### WORK INSTRUCTIONS
Return the line containing "These three large" together with every later line up to the end of the records, exactly and with no pictures; return nothing else.
◇ ◇ ◇ ◇ ◇
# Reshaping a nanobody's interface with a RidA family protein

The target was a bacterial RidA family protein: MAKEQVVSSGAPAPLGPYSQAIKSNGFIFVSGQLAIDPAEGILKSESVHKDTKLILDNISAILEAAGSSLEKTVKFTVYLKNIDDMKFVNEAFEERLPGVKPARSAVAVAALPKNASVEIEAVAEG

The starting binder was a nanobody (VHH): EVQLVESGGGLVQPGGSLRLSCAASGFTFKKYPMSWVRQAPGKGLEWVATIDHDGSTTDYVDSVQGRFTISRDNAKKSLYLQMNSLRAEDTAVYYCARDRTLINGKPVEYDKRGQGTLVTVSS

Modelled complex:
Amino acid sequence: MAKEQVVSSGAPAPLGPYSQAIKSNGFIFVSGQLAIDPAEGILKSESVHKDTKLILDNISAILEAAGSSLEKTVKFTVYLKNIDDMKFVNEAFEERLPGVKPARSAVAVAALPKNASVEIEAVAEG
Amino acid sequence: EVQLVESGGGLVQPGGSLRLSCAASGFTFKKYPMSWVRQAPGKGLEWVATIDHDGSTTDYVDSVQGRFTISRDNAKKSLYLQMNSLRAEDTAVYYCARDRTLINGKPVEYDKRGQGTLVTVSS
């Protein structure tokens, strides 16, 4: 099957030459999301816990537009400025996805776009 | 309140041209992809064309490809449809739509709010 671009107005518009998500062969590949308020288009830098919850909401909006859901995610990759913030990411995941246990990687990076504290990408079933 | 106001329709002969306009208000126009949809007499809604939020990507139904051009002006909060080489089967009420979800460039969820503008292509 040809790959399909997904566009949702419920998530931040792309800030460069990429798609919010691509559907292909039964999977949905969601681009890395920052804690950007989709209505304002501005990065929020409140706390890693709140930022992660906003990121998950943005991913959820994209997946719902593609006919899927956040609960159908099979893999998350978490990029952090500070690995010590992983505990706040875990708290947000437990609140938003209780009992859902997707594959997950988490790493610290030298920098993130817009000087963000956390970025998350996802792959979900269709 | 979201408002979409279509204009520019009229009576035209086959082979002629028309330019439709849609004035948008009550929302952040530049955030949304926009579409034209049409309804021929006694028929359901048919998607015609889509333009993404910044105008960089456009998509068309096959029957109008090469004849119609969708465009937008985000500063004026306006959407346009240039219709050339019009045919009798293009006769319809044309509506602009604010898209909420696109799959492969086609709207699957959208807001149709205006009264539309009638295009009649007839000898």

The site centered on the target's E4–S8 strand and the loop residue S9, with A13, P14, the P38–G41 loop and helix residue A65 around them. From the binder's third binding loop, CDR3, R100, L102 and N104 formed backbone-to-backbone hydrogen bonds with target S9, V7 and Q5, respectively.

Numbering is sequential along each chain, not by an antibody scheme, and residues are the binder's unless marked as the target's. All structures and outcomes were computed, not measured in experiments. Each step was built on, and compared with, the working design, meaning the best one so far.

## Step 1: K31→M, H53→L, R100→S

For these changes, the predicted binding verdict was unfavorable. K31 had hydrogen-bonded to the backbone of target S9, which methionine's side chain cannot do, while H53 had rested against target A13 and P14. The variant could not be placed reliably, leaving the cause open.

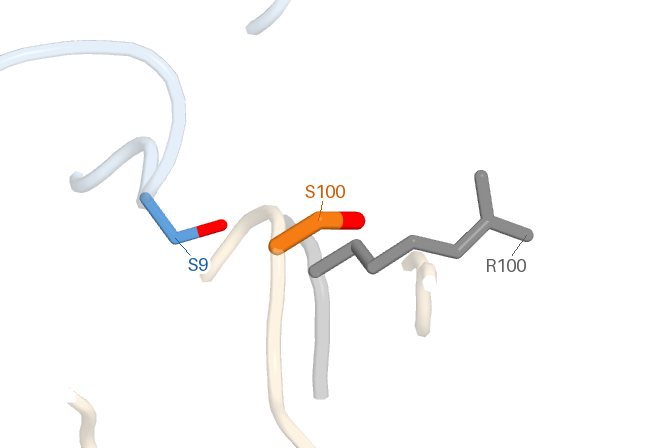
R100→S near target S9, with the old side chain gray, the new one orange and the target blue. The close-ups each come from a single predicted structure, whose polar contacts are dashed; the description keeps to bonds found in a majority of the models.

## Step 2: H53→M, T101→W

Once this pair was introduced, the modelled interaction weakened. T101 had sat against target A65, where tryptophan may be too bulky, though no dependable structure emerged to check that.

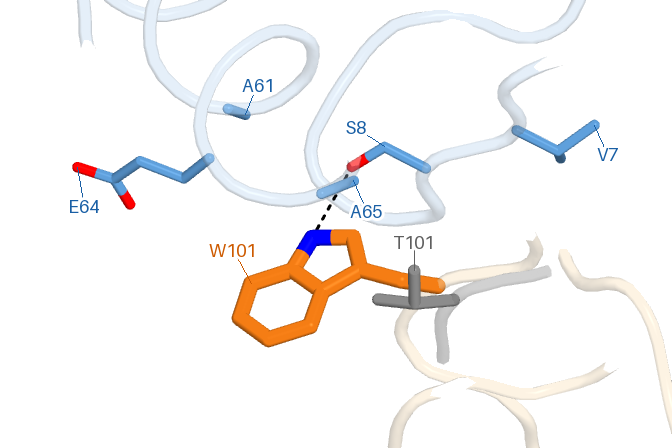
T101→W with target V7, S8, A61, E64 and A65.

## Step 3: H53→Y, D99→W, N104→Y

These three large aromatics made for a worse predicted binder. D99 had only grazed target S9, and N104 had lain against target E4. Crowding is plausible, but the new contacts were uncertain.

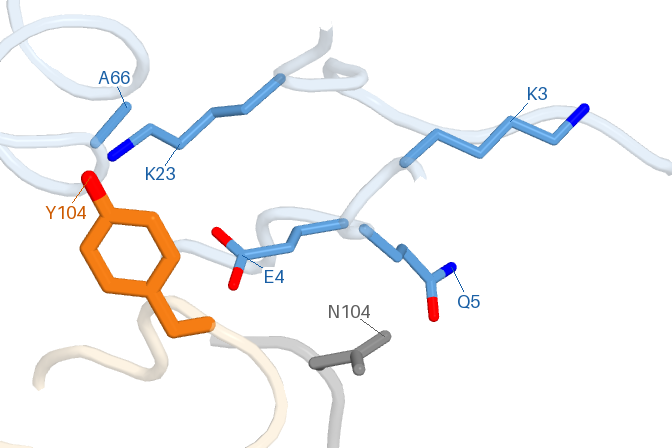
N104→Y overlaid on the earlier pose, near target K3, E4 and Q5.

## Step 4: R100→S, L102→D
◇ ◇ ◇ ◇ ◇
### ANSWER FOR THIS EXERCISE
These three large aromatics made for a worse predicted binder. D99 had only grazed target S9, and N104 had lain against target E4. Crowding is plausible, but the new contacts were uncertain.

N104→Y overlaid on the earlier pose, near target K3, E4 and Q5.

## Step 4: R100→S, L102→D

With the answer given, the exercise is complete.